Теперь, через много лет, я снова в Киеве. Прогуливаюсь по Пассажу, заглядываю в его окна, дохожу по Андреевскому спуску до Контрактовой площади и сажусь с сыном на пароходик до Осокорков. Ищу глазами своего Гроссфатера, Крестного отца, Виктора Платоновича, Вику…
1977 год
Февраль, 1
Ночь перед распределением
Маленькое седое облачко протиснулось в приоткрытую форточку. Что-то хрустнуло. Заскулил Ванька, пришлось встать с постели и уложить его в прихожей на подстилку. Закрыл дверь, а он стал ее царапать. Подумал – не буду обращать на него внимания. Облако тем временем не растворилось в комнате, а как-то странно зависло. Потянуло холодом. Я поскорее залег под одеяло, закрыл глаза, но чувствую – не усну. Вижу перед собой очертания знакомой женщины, которая, рассевшись в кресле, поджала под себя ноги и закурила.
То ли оттого, что табачный дым разъедал мне глаза, то ли зуб на зуб уже не попадал, я тут же вскочил на кровати и… этот бред кончился. На лбу выступила испарина. Вспомнил, что она уже снилась мне – это случилось перед тем, как позвонил Юра Аксенов и сообщил, что начинает репетировать «Генриха»… у меня дома.
Я тогда шок испытал. Почему дома? Почему не в театре вместе со всеми? «Так велел Георгий Александрович! – сказал Аксенов, переступив порог моего дома. – Будем готовить тебя вместо Рецептера на роль принца. Володя с ролью не справляется. Я получил задание… Но только никто не должен знать, ни одна душа! Только твои домашние…» Пахло это дурно, но правила этой игры нужно было принять.
Мы репетировали месяца два. Они – в театре, мы – дома. Мне уже не терпелось выскочить на сцену, однако нужный момент долго не наступал. Я незаметно приходил в театр, когда репетиция уже начиналась, устраивался на балкончике. Повторял за Рецептером «свой» текст. Однажды меня «засек» любопытный Стржельчик, стал выведывать. – «Что это ты здесь делаешь? Уже второй день ходишь!» Товстоногов тоже Аксенова втихаря допрашивал: «Ну, как там Борисов? Готов?» А Борисов как на дрожжах.

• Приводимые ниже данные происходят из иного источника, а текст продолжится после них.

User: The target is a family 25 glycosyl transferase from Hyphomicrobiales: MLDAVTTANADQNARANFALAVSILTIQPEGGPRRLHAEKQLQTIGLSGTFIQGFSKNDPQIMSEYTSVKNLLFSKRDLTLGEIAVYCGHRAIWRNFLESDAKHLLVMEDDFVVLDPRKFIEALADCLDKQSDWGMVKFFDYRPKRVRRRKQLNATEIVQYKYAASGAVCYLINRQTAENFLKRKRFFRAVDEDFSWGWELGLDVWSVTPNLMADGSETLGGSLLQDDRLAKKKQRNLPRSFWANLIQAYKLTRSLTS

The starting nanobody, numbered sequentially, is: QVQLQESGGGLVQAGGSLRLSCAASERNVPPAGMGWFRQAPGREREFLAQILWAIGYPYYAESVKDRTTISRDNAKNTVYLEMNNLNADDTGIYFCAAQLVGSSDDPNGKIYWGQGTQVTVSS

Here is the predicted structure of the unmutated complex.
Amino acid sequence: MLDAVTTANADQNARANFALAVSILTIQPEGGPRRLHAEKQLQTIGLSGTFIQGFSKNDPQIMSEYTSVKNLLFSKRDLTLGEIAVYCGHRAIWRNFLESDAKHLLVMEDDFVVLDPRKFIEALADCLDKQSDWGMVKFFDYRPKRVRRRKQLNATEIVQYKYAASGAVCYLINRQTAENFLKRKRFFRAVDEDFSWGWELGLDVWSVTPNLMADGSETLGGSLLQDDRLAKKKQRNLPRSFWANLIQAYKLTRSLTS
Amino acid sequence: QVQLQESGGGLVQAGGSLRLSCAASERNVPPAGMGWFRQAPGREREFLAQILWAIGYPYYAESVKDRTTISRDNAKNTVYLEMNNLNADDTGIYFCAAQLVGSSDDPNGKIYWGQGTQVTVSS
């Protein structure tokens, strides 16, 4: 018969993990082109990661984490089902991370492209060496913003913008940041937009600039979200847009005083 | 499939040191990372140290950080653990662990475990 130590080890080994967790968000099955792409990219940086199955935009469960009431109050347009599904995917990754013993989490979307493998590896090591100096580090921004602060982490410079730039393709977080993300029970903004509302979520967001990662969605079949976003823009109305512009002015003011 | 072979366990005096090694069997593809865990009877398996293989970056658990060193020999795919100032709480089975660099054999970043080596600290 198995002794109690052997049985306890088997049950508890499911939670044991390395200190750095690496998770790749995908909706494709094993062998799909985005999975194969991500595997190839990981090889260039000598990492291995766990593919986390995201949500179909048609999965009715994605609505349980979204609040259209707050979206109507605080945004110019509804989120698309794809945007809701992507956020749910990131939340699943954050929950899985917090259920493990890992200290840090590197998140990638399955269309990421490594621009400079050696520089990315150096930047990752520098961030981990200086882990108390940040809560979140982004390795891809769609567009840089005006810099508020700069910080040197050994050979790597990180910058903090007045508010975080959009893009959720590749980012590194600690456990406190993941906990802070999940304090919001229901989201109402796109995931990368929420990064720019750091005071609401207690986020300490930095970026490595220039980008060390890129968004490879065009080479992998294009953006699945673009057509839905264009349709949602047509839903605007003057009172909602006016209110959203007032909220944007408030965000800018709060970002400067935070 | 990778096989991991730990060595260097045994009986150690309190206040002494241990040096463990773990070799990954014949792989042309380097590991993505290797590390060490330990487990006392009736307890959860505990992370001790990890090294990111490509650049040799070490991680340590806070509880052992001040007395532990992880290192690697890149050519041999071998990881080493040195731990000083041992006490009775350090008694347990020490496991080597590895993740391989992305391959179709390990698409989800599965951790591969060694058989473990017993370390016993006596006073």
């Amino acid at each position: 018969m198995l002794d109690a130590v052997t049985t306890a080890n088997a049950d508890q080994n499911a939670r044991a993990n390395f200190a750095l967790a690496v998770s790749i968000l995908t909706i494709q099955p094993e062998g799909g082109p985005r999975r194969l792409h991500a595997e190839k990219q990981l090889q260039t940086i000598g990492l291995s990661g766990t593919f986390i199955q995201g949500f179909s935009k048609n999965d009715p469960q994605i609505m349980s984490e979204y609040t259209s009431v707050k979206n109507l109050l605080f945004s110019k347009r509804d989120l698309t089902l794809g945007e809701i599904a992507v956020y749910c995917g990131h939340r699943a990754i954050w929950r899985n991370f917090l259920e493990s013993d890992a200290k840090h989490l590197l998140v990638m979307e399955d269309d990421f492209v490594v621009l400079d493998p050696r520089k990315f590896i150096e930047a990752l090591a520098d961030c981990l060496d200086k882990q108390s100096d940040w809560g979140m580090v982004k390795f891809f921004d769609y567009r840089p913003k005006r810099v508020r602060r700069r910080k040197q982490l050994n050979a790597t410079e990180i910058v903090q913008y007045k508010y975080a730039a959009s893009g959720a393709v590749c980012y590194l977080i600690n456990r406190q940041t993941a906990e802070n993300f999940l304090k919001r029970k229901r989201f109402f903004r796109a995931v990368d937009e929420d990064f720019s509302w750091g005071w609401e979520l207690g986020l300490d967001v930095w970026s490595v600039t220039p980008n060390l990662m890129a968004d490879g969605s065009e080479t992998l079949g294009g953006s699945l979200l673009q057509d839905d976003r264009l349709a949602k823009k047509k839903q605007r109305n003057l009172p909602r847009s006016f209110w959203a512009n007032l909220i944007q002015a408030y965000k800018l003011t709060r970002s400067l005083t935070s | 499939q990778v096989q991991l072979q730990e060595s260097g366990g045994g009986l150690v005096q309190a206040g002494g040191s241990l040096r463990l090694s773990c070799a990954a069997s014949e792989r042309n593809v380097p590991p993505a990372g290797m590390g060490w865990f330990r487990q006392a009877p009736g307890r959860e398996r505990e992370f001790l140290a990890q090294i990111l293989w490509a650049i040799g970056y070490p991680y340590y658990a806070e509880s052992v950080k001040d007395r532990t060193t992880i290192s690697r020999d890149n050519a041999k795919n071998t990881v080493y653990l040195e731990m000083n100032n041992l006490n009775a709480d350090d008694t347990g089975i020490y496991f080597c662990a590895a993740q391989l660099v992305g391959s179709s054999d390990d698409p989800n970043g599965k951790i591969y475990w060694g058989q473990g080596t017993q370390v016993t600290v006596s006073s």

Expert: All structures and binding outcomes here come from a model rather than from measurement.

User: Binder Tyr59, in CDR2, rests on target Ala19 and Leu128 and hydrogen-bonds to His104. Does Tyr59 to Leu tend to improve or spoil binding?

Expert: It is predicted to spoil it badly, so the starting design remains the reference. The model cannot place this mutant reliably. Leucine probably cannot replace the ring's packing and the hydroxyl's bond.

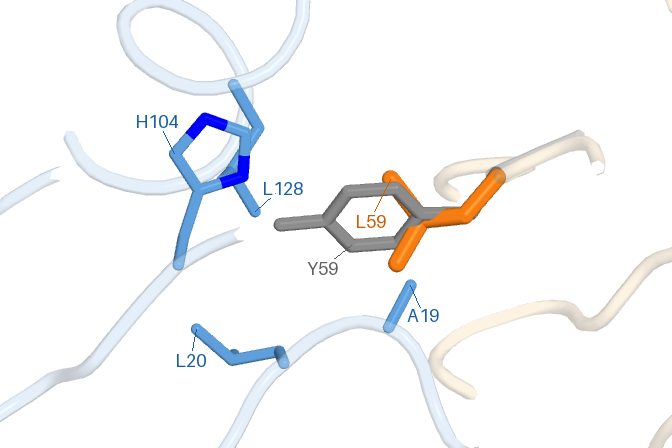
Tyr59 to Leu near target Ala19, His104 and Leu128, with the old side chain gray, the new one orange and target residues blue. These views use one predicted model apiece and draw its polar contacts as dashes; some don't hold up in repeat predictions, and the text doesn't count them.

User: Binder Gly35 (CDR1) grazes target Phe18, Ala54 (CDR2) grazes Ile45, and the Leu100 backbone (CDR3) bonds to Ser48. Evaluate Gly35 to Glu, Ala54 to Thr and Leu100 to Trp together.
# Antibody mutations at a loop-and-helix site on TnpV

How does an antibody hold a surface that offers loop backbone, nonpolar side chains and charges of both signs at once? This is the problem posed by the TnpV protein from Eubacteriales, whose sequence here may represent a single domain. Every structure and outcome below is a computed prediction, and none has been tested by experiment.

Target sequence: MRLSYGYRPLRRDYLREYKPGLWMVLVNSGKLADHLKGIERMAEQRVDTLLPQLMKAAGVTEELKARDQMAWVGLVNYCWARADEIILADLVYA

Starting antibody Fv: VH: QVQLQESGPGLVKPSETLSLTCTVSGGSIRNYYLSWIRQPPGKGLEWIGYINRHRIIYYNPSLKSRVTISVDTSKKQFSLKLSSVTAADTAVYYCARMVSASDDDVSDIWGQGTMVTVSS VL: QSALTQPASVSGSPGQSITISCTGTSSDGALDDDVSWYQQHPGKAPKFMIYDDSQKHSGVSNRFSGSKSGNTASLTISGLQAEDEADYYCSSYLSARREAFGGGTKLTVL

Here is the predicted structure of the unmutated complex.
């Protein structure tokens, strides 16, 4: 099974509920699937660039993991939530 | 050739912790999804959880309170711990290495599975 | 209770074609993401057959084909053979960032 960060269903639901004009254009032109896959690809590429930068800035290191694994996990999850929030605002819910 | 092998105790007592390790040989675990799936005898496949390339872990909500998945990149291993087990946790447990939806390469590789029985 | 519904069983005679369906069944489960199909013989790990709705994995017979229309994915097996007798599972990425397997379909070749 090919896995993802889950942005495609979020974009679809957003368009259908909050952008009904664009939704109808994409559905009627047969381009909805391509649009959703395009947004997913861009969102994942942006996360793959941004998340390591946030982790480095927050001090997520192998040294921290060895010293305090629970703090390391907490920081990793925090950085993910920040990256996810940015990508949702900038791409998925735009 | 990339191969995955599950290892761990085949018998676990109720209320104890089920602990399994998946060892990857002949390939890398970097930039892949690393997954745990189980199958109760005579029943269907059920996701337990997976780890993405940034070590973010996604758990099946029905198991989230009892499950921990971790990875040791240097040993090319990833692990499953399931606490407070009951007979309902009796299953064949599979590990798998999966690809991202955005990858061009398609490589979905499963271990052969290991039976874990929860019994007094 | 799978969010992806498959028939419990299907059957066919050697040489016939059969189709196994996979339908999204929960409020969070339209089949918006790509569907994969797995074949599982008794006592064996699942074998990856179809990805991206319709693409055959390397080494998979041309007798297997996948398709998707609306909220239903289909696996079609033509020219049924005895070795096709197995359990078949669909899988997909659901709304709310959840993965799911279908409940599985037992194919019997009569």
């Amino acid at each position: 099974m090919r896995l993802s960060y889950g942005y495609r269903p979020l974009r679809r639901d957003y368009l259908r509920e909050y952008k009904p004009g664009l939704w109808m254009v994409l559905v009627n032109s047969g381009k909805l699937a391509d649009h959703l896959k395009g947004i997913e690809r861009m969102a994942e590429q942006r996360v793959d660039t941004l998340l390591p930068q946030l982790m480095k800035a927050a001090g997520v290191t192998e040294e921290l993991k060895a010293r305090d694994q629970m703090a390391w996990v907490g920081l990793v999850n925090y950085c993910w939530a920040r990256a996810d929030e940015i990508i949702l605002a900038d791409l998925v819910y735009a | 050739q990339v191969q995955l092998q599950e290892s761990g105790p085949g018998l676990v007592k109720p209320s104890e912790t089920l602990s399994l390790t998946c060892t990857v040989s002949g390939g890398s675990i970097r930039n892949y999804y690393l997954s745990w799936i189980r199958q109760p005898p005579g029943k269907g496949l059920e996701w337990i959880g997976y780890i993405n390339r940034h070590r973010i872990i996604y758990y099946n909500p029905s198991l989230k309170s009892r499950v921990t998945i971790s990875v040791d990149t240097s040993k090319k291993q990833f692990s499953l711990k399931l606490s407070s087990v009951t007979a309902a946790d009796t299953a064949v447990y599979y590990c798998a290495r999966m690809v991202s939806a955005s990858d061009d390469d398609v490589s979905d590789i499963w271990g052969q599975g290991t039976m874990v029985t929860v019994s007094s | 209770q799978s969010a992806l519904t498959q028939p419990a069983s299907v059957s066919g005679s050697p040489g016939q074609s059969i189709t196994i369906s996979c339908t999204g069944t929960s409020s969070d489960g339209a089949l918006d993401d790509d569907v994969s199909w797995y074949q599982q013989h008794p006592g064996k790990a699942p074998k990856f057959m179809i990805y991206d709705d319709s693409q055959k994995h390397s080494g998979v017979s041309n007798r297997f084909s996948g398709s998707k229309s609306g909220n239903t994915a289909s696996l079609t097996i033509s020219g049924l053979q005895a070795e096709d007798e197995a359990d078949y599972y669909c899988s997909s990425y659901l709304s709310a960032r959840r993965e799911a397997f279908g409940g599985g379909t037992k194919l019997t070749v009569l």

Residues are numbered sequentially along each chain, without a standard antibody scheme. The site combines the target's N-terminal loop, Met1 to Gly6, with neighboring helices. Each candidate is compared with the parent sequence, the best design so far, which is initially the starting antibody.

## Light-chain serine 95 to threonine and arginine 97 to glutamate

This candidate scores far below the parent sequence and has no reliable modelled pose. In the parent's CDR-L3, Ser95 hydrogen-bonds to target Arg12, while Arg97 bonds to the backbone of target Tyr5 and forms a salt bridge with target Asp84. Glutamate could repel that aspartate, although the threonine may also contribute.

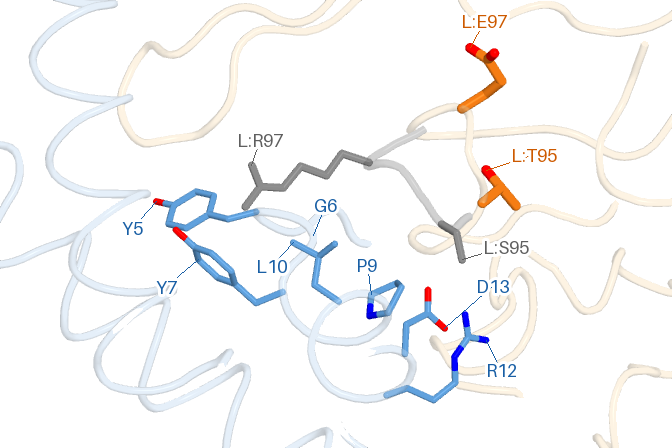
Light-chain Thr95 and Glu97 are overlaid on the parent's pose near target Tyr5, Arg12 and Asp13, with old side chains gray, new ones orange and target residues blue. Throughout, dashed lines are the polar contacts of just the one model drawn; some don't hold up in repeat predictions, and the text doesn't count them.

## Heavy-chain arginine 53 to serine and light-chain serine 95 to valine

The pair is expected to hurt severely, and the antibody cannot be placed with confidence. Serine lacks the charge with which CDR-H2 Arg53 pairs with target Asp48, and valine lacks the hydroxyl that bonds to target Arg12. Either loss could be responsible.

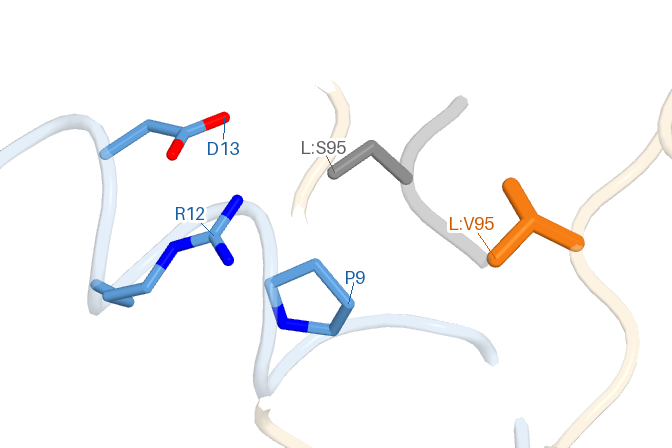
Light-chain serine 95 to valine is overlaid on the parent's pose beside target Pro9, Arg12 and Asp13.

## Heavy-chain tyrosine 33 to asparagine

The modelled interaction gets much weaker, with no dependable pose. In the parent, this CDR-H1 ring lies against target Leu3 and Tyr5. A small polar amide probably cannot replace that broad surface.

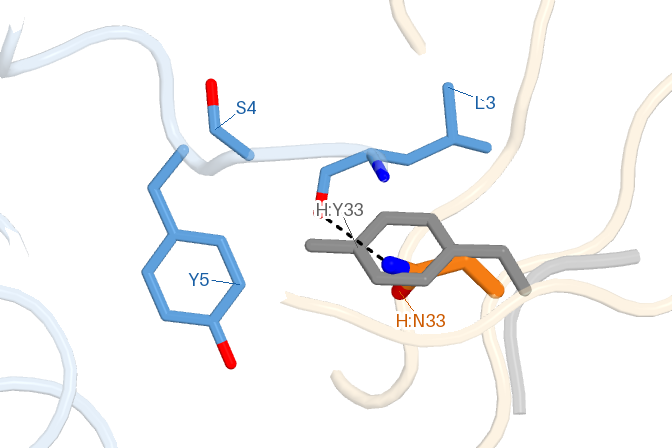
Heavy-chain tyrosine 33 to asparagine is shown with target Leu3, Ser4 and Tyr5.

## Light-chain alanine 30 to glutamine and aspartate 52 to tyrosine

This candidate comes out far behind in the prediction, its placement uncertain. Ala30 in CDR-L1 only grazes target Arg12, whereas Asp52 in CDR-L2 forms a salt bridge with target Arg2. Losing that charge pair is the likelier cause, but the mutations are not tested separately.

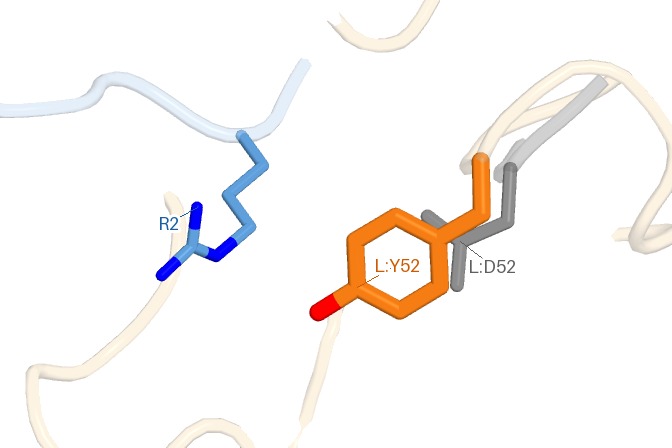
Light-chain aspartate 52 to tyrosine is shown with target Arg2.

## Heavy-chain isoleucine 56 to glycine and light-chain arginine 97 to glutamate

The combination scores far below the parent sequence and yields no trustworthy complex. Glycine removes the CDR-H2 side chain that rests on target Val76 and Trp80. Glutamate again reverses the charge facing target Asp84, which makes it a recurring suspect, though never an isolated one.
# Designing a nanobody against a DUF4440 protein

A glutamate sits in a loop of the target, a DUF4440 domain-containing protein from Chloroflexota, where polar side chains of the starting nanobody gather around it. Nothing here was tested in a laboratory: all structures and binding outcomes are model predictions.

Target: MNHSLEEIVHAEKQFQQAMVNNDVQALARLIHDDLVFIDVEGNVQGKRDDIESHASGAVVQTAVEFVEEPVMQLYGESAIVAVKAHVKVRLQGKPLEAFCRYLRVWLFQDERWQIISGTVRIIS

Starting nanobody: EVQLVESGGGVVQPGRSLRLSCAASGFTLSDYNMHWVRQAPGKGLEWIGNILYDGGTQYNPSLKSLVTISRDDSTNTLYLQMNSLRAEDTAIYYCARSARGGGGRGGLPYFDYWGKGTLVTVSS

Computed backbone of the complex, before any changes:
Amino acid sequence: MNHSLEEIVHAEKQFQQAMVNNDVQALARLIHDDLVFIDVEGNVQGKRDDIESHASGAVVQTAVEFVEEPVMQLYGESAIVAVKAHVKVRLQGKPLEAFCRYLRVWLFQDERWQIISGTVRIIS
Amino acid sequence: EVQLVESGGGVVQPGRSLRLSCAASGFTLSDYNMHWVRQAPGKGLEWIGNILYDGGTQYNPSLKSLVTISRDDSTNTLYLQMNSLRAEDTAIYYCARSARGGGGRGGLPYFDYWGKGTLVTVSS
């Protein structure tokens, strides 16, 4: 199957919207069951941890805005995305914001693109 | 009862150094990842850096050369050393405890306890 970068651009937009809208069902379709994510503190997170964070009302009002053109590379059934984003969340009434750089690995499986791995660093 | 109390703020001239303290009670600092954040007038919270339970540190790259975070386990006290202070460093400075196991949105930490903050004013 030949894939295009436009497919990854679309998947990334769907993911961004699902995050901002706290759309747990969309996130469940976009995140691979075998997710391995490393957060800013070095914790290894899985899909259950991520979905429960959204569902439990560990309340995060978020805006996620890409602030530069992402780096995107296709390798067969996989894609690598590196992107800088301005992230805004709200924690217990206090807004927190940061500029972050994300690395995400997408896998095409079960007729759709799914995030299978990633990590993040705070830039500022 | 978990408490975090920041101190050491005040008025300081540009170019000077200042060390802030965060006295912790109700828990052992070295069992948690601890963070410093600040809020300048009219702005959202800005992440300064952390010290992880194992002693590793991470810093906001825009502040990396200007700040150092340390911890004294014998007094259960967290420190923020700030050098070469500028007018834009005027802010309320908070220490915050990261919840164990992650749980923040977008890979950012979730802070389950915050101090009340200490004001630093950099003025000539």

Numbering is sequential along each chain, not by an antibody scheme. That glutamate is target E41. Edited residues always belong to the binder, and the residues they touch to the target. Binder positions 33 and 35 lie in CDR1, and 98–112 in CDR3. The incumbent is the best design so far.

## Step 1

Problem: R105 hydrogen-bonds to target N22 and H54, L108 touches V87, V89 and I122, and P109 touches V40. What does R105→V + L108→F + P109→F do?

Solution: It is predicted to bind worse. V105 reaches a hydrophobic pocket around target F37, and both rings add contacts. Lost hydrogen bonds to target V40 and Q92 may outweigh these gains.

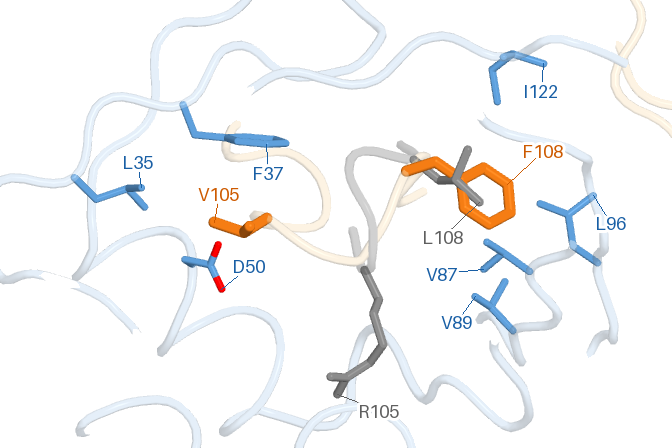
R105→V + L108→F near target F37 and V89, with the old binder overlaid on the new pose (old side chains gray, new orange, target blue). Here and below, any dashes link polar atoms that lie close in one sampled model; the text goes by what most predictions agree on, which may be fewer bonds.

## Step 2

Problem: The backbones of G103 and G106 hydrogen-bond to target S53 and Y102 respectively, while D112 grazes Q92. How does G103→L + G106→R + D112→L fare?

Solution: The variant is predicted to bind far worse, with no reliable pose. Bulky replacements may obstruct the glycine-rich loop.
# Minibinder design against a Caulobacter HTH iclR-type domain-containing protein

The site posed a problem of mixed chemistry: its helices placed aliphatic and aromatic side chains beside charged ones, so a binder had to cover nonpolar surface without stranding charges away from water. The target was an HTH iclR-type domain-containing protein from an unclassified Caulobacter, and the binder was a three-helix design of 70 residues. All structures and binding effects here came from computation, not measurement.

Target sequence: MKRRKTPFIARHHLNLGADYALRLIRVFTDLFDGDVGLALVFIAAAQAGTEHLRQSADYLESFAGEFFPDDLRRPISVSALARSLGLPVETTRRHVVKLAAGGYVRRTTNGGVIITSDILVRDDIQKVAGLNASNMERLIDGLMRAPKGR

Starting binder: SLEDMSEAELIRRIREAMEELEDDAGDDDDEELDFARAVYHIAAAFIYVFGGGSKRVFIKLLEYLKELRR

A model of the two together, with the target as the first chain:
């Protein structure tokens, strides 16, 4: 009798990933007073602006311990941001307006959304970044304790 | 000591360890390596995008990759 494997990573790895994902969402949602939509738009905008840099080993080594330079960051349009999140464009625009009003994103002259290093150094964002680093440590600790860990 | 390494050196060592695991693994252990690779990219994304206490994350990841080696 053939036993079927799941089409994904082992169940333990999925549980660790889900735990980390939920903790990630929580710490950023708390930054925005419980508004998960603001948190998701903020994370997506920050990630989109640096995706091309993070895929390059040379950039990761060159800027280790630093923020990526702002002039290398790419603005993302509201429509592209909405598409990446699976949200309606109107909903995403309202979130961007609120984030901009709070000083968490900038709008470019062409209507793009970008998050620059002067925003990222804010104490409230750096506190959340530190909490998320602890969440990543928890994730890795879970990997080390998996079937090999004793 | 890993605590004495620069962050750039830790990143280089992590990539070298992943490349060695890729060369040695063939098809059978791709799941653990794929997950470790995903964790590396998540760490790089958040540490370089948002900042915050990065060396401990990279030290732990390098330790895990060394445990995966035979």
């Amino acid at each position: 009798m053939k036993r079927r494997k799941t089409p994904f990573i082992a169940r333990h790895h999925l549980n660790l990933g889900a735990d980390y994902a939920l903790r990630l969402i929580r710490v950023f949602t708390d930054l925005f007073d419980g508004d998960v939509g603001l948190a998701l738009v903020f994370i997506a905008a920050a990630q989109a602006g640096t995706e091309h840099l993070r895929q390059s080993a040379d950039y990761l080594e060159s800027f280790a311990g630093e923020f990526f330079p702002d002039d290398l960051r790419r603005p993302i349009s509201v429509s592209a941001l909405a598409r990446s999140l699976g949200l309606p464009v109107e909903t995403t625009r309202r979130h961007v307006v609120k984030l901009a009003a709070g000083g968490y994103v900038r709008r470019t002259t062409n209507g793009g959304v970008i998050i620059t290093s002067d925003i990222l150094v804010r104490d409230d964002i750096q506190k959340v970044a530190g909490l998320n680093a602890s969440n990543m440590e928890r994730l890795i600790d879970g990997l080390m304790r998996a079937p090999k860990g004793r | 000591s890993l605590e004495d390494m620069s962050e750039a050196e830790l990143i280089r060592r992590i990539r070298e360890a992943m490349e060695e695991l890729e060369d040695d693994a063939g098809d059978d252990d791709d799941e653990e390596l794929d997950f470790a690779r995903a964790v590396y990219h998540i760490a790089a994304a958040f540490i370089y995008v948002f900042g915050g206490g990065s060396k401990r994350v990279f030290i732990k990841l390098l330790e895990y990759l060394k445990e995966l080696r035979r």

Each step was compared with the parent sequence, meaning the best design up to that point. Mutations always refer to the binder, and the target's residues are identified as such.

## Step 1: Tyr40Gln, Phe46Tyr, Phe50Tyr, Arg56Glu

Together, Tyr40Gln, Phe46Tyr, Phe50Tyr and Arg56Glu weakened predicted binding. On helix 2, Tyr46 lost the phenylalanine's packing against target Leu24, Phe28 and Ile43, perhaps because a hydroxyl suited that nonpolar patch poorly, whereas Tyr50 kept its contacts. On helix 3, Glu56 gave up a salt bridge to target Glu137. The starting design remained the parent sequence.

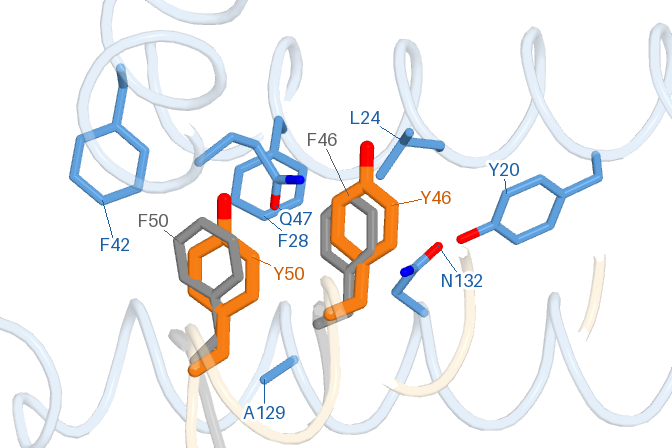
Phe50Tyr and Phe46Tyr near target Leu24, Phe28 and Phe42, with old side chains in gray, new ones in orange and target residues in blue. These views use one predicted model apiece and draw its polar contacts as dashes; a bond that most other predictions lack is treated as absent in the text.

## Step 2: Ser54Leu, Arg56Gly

Наконец мой день настал. Г.А. делал Рецептеру очередное замечание: «Услышав, что отец назначил вас командующим, вы потрясены и всю сцену живете этим. Жи-ве-те, понимаете, Володя? А вы никак не можете выпутаться из слов. Надо уметь играть то, что лежит за словами!» Володя Рецептер, видимо, чувствовал, что за его спиной что-то происходит (а может, знал? ведь это – театр, и любая «тайна» быстро становится явью! – достаточно хотя бы одному человеку что-то унюхать). Рецептер был раздражен этим заданием шефа и сорвался: «Я не м-могу, Г-Георгий Александрович, к-когда вы мне изо дня в день… изо дня в день…» Это была последняя капля. Далее последовало, как в шахматной партии «на флажке»:
ТОВСТОНОГОВ. Где Борисов?.. Я хотел бы знать… Юрий Ефимович, вы не могли бы мне сказать, где Борисов?..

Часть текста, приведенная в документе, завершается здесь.